First we calculate the compositions and the temperature, then we plot (parts of) the phase diagrams.
In [3]:
# Declare arrays and calculate compositions and the temperature
# while varying xbs
xbsid = np.linspace(0.01, 0.99, 300)
xblid = np.zeros(np.shape(xbsid))
tempsid = np.zeros(np.shape(xbsid))
for i in range(len(xbsid)):
# Initial guesses xbl = 0.5 and T = 750. For the extra arguments
# see the function definition for equilibrium_composition above
sol = sco.root(equilibrium_composition, [0.5, 750],
args=(xbsid[i], 0, 0, 900, 600, 2000,
1300), method='lm', options={'factor': 0.01})

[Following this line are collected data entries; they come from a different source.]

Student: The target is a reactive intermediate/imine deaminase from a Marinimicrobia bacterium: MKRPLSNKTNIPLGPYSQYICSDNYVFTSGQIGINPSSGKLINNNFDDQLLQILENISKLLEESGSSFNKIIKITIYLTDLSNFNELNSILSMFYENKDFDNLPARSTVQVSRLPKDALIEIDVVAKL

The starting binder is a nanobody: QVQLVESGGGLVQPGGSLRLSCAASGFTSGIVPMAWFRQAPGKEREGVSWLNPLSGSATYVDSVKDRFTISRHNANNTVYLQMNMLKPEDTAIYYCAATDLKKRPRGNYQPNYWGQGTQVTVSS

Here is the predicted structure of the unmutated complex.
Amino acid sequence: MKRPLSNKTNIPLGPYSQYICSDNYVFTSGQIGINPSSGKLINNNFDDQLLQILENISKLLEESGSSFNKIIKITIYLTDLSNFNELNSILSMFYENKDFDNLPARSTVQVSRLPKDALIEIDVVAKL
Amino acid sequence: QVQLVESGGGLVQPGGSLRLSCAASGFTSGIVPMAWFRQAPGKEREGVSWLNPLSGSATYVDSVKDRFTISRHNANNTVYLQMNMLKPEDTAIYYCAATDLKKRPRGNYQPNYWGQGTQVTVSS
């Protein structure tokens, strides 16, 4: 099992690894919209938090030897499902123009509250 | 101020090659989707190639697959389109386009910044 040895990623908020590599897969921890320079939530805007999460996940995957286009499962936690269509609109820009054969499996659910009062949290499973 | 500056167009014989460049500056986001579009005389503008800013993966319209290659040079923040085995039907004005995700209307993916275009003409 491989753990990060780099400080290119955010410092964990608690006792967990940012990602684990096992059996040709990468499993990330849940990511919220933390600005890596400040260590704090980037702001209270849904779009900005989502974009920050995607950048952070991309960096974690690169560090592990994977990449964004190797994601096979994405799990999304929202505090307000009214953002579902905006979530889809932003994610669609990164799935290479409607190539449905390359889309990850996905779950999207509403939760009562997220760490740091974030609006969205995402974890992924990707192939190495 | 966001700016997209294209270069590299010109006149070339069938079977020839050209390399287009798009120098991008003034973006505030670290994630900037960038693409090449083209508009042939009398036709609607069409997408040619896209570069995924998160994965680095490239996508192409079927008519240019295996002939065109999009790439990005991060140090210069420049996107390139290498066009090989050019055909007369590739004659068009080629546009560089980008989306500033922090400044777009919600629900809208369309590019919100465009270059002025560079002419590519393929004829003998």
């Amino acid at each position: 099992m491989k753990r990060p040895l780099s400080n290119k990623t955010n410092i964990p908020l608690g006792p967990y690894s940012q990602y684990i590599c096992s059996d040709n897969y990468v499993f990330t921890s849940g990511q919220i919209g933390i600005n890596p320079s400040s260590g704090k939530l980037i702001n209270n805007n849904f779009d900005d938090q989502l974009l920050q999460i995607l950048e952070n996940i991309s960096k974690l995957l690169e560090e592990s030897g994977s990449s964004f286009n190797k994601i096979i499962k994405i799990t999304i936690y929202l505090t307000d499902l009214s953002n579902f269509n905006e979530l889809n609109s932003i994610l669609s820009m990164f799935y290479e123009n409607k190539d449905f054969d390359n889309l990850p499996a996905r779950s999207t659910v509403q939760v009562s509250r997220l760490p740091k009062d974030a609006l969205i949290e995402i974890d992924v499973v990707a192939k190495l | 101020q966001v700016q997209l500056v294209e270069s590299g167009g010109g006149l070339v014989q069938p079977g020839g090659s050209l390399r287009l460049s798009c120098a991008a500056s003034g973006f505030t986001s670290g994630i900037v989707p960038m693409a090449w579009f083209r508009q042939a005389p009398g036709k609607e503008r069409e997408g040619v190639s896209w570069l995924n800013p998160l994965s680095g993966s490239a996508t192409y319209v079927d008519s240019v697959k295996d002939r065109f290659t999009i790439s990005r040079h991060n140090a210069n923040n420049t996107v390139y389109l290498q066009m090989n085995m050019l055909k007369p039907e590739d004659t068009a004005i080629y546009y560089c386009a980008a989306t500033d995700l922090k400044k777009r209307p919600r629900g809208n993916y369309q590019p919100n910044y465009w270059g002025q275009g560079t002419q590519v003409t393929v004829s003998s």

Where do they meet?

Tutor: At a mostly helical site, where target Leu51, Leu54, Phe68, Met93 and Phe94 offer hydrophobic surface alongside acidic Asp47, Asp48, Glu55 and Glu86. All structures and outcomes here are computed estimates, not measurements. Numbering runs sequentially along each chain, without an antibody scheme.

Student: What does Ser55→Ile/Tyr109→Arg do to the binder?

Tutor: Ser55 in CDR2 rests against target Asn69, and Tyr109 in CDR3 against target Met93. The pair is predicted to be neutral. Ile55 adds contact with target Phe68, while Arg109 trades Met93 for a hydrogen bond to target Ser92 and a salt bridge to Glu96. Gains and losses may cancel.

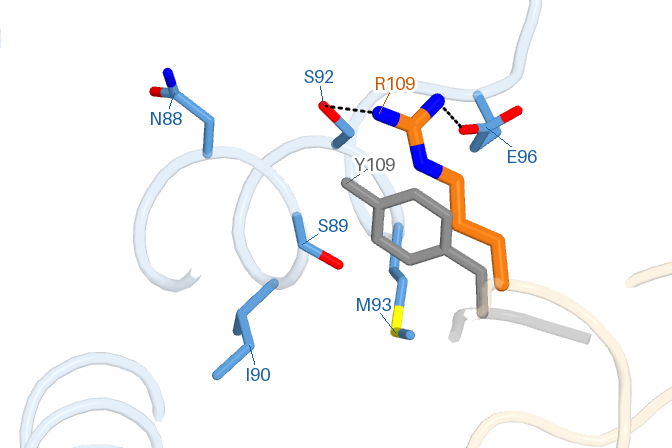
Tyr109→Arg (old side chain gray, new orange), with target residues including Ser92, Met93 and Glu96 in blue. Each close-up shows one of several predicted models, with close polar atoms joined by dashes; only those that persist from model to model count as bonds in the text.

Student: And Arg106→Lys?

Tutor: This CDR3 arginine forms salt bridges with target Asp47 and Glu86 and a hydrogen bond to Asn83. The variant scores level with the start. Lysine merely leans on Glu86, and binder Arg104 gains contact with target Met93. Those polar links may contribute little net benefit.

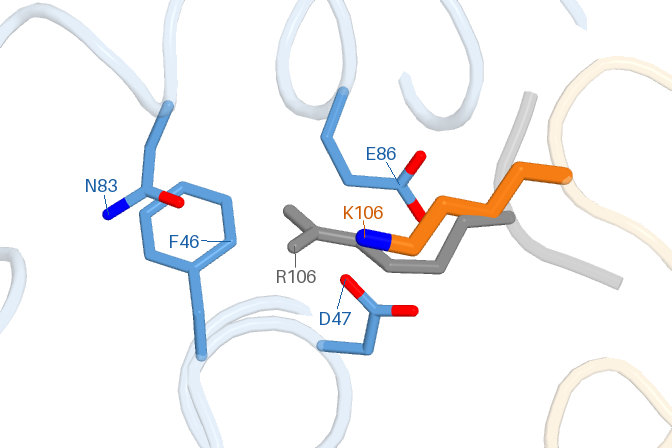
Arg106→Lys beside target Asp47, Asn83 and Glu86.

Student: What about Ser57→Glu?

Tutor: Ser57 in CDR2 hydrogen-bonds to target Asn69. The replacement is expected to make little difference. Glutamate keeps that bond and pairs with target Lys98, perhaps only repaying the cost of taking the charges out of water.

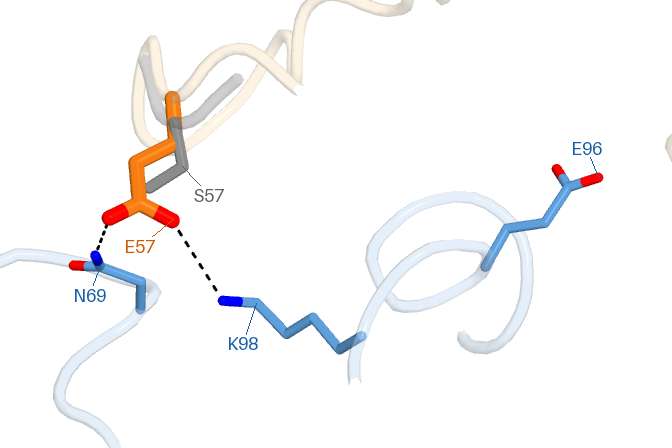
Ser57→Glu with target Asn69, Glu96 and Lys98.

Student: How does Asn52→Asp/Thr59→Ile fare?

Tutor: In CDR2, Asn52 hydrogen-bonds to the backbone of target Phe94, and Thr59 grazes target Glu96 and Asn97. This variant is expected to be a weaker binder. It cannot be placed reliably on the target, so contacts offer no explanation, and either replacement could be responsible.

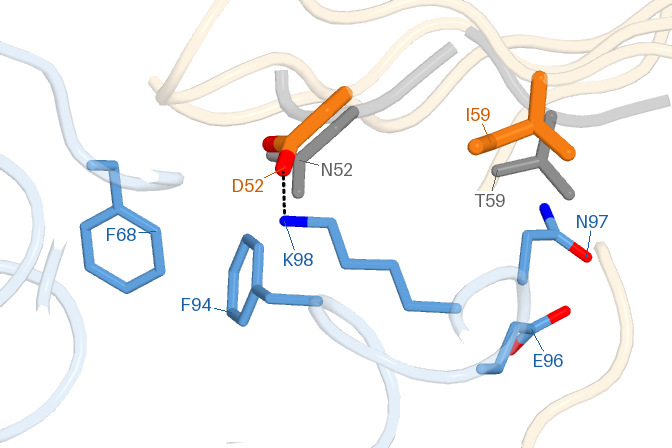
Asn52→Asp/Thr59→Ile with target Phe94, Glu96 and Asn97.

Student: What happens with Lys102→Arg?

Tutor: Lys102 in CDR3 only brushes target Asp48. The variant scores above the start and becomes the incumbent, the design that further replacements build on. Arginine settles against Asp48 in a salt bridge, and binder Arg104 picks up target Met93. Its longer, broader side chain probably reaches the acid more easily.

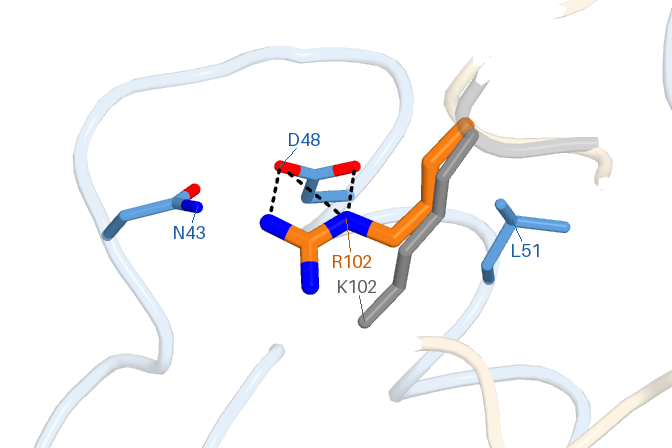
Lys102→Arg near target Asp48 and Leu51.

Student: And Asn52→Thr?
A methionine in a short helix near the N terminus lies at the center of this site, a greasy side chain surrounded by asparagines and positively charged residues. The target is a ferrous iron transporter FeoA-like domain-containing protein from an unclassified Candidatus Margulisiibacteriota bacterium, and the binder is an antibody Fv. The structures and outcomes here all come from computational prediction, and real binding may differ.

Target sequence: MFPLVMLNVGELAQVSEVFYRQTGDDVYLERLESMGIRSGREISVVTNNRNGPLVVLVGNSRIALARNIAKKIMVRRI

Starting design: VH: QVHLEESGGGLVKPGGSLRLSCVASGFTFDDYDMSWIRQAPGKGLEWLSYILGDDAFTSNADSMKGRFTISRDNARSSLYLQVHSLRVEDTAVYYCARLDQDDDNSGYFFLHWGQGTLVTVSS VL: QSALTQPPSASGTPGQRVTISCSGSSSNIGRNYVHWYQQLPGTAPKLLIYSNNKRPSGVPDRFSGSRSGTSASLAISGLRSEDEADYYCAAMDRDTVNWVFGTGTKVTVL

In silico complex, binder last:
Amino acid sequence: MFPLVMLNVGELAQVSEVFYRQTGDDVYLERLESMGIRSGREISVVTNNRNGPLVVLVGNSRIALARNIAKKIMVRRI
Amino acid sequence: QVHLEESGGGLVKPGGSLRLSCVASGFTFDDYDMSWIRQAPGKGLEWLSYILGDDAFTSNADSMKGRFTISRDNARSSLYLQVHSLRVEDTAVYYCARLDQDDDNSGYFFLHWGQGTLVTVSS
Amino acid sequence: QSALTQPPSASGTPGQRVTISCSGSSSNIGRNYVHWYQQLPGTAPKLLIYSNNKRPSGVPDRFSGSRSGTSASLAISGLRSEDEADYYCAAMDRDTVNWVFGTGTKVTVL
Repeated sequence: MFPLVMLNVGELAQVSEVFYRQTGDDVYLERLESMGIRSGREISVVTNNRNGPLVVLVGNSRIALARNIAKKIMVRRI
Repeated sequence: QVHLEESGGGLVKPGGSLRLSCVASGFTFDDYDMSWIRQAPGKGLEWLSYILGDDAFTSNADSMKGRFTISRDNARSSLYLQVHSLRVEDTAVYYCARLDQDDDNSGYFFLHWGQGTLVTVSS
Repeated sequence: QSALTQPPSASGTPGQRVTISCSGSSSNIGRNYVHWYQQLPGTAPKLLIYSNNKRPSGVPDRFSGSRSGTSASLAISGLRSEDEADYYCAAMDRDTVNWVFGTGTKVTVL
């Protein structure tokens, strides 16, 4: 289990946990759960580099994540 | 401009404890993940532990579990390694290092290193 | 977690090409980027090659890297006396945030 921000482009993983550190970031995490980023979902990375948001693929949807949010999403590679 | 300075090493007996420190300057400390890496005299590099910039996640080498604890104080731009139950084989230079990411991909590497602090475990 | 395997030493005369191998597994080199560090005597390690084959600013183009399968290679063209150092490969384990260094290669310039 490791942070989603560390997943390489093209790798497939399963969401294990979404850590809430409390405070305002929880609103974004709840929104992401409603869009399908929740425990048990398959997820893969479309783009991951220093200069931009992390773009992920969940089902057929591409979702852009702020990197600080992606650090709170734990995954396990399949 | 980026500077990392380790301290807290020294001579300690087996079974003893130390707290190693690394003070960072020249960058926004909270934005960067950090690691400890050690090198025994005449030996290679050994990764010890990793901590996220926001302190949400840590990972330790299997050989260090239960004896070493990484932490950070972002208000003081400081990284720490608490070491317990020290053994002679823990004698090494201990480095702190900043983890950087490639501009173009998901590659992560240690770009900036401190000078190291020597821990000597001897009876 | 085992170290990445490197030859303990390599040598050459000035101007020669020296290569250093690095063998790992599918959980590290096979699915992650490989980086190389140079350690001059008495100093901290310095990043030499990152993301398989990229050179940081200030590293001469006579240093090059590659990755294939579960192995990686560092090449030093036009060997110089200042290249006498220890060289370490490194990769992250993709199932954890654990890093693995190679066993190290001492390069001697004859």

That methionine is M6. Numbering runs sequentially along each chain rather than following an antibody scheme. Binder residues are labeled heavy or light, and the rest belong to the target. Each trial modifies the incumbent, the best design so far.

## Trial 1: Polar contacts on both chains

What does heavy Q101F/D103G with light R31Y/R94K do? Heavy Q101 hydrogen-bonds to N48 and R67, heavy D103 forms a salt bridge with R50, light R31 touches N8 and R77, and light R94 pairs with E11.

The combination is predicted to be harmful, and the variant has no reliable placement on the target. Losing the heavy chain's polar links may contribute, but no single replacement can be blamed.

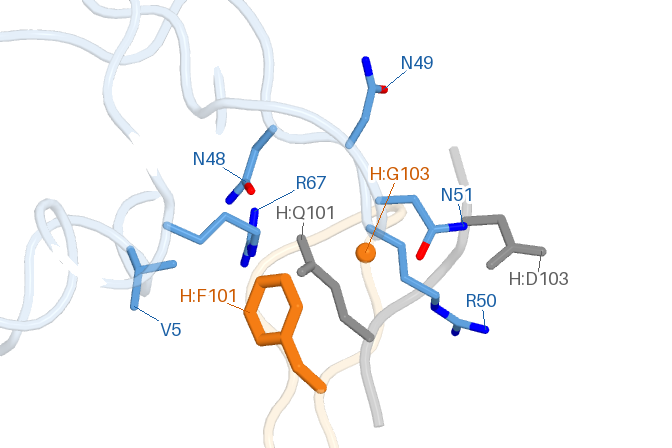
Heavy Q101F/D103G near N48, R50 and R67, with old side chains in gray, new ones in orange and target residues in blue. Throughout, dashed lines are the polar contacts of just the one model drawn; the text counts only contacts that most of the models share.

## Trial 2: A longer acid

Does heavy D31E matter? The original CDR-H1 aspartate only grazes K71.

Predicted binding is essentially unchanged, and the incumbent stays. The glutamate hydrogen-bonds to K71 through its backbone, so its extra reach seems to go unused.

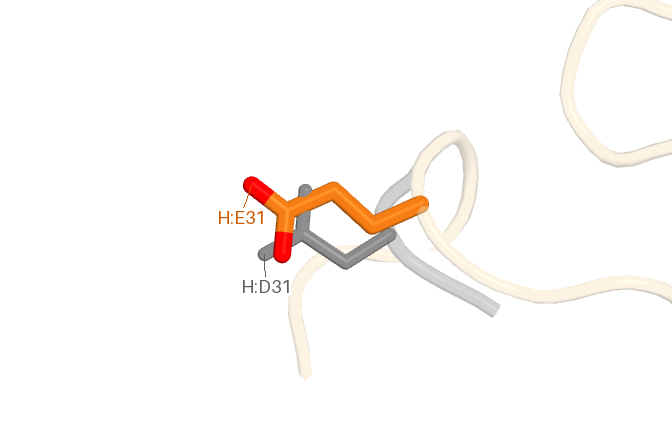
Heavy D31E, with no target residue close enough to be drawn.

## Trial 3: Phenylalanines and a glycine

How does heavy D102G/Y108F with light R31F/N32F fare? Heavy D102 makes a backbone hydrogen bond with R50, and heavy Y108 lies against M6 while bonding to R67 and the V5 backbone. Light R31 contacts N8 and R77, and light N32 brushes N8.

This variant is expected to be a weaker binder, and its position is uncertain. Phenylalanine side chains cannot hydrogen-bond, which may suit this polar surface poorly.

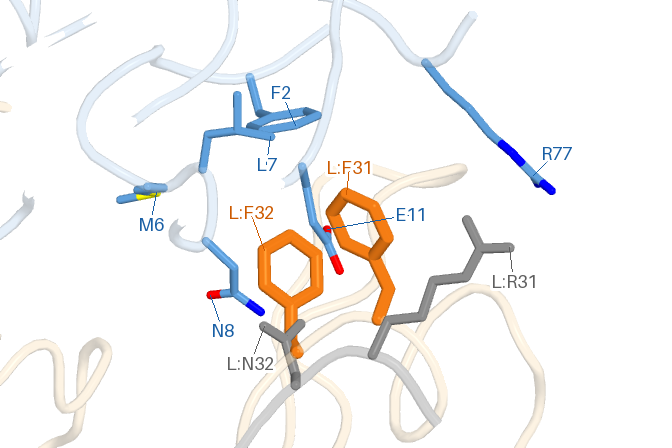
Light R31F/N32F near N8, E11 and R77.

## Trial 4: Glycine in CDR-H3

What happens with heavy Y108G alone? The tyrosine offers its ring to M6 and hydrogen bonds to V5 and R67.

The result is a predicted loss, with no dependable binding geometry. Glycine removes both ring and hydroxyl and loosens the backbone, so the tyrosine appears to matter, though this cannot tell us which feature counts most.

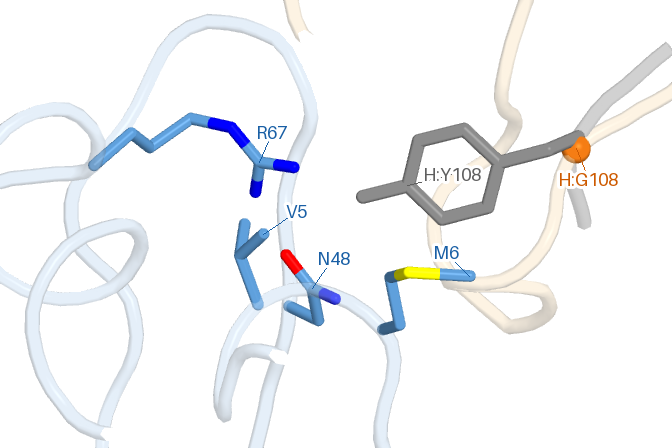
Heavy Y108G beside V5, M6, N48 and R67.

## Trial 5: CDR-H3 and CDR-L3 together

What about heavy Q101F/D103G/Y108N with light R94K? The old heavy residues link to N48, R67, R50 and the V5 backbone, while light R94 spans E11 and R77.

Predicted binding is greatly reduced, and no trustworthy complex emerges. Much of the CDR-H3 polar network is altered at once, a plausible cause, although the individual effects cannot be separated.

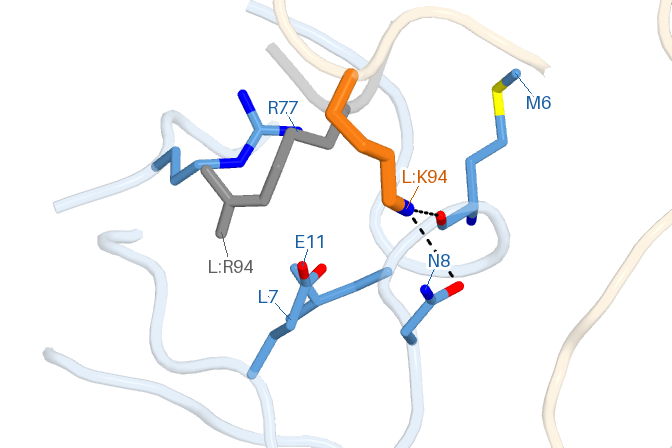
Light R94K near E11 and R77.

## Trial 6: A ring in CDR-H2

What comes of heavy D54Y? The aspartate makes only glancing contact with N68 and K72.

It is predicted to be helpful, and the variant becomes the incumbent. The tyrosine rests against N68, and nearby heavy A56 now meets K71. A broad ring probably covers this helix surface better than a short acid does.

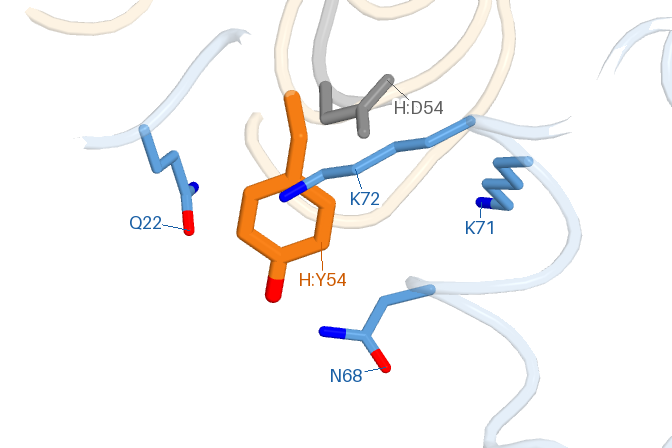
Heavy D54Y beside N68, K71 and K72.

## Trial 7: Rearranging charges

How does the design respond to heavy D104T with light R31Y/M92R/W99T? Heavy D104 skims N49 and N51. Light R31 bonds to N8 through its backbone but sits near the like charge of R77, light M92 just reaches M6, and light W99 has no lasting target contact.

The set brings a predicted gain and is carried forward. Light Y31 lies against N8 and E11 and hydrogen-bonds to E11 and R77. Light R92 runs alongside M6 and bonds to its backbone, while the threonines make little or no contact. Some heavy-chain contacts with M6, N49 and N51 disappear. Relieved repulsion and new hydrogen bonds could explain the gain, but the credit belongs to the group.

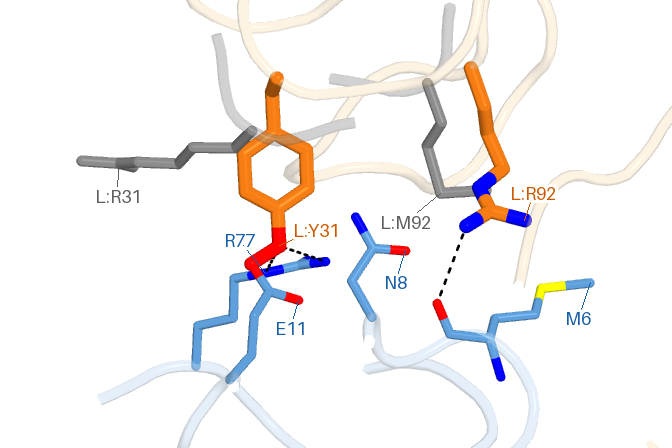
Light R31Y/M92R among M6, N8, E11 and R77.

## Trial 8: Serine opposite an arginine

# The roots are stored in sol.x
xblid[i], tempsid[i] = sol.x
In [4]:
xbsreg = np.linspace(0.01, 0.99, 300)
xblreg = np.zeros(np.shape(xbsreg))
tempsreg = np.zeros(np.shape(xbsreg))
for i in range(len(xbsreg)):
sol = sco.root(equilibrium_composition, [0.5, 750],
args=(xbsreg[i], 1500, 0, 900, 600, 2000,
1300), method='lm', options={'factor': 0.01})
xblreg[i], tempsreg[i] = sol.x
In [5]:
fig, ax = plt.subplots(ncols=2)
ax[0].plot(xblid, tempsid, label='$X_{\mathrm{B}}^{\mathrm{L}}$')
ax[0].plot(xbsid, tempsid, label='$X_{\mathrm{B}}^{\mathrm{S}}$')
ax[0].set_xlabel('$X_{\mathrm{B}}$')
ax[0].set_ylabel('$T$ [K]')
ax[0].set_title('Ideal solution $\Omega = 0$')
ax[0].legend();
ax[1].plot(xblreg, tempsreg, label='$X_{\mathrm{B}}^{\mathrm{L}}$')
ax[1].plot(xbsreg, tempsreg, label='$X_{\mathrm{B}}^{\mathrm{S}}$')
ax[1].set_xlabel('$X_{\mathrm{B}}$')
ax[1].set_ylabel('$T$ [K]')
ax[1].set_title('Regular solution $\Omega_{\mathrm{S}} = 1500, \
\Omega_{\mathrm{L}} = 0$')
ax[1].legend();
For the ideal solution, the solid phase is stable across all compositions. This is also the case for the regular solution, however in an approximate composition interval $X_{\mathrm{B}} \in [0.7, 0.75]$ at $T \approx 550$ K, both phases have the same Gibbs free energy.